E eu fui destruída. Meu corpo explodiu em espasmos, minhas costas arqueando contra ele enquanto um grito escapava dos meus lábios. Luke seguiu logo depois, saindo de dentro de mim no último segundo e gemendo profundamente ao liberar na minha barriga.

Ele manteve o corpo sobre o meu por um momento, os músculos tremendo e a respiração pesada contra minha pele. Eu fechei os olhos, tentando recuperar o controle do meu próprio corpo, mas a sensação do peso dele me mantinha ancorada ali - como se ele fosse a única coisa capaz de me manter conectada à realidade.

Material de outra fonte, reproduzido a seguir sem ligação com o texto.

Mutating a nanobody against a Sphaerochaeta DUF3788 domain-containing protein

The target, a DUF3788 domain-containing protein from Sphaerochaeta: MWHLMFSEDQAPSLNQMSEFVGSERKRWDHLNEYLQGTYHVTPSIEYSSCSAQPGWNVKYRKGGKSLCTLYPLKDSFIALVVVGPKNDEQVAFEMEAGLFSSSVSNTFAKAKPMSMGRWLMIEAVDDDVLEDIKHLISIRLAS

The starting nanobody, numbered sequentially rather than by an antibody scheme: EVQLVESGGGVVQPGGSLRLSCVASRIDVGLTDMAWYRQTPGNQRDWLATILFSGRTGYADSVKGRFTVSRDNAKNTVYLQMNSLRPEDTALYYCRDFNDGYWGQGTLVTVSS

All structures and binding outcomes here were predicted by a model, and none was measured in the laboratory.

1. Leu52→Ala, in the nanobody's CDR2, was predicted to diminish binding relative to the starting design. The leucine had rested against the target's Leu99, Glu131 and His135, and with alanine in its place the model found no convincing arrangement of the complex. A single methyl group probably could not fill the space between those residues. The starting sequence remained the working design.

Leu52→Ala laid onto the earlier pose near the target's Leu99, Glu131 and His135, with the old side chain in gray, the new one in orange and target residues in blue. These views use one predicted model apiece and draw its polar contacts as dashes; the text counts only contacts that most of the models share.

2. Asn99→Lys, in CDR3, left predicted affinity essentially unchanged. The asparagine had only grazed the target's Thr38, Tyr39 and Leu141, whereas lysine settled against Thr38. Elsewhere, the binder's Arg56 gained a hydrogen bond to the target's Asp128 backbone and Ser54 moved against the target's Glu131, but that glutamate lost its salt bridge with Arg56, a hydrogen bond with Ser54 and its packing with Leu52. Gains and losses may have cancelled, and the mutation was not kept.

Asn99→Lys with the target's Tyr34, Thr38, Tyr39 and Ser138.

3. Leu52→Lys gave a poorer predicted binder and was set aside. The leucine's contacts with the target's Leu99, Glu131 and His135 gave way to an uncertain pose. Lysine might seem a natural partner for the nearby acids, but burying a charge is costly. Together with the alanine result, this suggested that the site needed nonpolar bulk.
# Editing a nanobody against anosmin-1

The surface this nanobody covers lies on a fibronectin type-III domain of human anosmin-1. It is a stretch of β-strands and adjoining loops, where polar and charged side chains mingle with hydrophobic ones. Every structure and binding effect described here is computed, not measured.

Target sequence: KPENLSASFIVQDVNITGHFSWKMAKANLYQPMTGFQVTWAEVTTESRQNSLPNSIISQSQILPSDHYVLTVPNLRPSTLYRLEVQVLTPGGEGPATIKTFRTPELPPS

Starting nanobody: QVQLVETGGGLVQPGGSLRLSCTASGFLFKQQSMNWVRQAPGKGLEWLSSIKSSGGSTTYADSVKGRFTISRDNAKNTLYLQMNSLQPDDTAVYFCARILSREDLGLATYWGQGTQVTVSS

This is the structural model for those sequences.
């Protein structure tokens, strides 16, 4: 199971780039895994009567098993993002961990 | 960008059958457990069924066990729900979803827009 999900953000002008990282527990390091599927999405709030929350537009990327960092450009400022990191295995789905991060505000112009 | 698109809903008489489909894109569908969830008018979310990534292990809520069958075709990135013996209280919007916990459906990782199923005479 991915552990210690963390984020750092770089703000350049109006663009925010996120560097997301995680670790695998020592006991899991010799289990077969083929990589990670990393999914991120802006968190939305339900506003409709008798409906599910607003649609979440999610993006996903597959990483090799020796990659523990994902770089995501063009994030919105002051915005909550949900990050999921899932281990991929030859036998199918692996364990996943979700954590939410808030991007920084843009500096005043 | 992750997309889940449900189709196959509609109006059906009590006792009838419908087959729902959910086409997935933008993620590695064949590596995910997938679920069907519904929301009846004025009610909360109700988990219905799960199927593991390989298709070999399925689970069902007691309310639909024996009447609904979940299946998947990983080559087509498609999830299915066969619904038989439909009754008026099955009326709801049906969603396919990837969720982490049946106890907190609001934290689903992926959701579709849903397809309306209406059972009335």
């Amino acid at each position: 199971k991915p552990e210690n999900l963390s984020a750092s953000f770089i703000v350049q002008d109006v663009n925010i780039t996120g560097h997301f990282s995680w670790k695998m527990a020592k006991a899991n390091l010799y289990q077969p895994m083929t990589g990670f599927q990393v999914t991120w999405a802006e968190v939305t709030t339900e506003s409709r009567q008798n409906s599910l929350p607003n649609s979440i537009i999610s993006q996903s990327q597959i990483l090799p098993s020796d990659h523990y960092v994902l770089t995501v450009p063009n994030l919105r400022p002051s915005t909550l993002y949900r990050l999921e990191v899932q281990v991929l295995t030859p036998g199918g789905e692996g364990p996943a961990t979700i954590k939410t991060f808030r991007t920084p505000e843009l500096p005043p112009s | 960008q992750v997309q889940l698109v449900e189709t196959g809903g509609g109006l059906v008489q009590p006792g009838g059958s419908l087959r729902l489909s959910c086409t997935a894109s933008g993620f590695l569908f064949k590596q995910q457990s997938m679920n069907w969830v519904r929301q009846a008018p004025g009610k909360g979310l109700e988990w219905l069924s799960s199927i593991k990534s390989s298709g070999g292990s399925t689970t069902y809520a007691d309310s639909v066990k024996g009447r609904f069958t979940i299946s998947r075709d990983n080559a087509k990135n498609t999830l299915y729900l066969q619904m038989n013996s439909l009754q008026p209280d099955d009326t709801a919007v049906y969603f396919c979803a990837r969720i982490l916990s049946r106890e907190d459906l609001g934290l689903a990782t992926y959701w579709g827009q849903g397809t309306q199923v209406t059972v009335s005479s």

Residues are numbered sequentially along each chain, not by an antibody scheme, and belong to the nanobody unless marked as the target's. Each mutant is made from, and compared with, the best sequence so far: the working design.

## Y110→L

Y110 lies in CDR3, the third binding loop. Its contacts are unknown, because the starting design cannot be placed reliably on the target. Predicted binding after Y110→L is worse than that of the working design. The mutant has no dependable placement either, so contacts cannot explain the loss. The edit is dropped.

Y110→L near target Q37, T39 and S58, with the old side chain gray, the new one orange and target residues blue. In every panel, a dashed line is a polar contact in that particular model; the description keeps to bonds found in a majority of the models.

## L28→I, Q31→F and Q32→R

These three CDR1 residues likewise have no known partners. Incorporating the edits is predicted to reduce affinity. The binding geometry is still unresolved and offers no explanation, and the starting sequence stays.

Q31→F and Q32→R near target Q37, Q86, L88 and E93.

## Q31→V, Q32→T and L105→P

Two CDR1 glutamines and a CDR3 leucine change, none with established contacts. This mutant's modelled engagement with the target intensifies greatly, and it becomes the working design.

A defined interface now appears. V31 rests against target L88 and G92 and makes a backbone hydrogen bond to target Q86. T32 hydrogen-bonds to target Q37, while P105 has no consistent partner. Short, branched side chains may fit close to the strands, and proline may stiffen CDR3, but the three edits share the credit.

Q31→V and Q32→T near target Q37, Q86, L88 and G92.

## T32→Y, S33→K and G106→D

Finalmente, Luke rolou para o lado, puxando-me junto com ele e me abraçando com força. Seu peito subia e descia rapidamente, e eu podia sentir os batimentos cardíacos acelerados ecoando sob minha mão.

- Merda... - Ele murmurou, rindo baixo.

Eu sorri e deixei escapar uma risada também, embora estivesse exausta.

- Você tá bem? - Ele perguntou, virando-se para me olhar nos olhos.

- Estou... só que... meus avós vão me matar.

Luke soltou uma risada gostosa, o som reverberando em seu peito e me fazendo rir também.

- Fica tranquila, eles sabem que somos namorados.

- Mesmo assim... - Suspirei. - Meus avós são um pouco conservadores.

Ele sorriu, passando o braço ao redor do meu corpo e me puxando mais para perto. Minha cabeça repousou sobre o peito dele, e eu senti o calor tranquilizador que só ele conseguia me dar. Mas, ao mesmo tempo, a culpa começou a se infiltrar dentro de mim. Ele tinha vindo até aqui por mim, arriscado tudo.

- Eu sinto muito... - Murmurei, levantando a cabeça para encará-lo.

Luke se virou, ficando cara a cara comigo, seus olhos escuros me prendendo no lugar.

- Não pensa em nada agora. - Sua voz foi firme, mas suave. - Eu vou resolver tudo.

Olhando para ele, vi determinação em cada traço. Seus olhos queimavam com a promessa que suas palavras carregavam, e eu sabia que ele não estava brincando. Confirmei com a cabeça, confiando nele.

- Como vamos sair daqui? - Perguntei, minha voz mais fraca do que eu gostaria.

- Cal tá vindo. - A resposta dele foi imediata, segura. - Provavelmente ele chega pela manhã. E você vai embora comigo.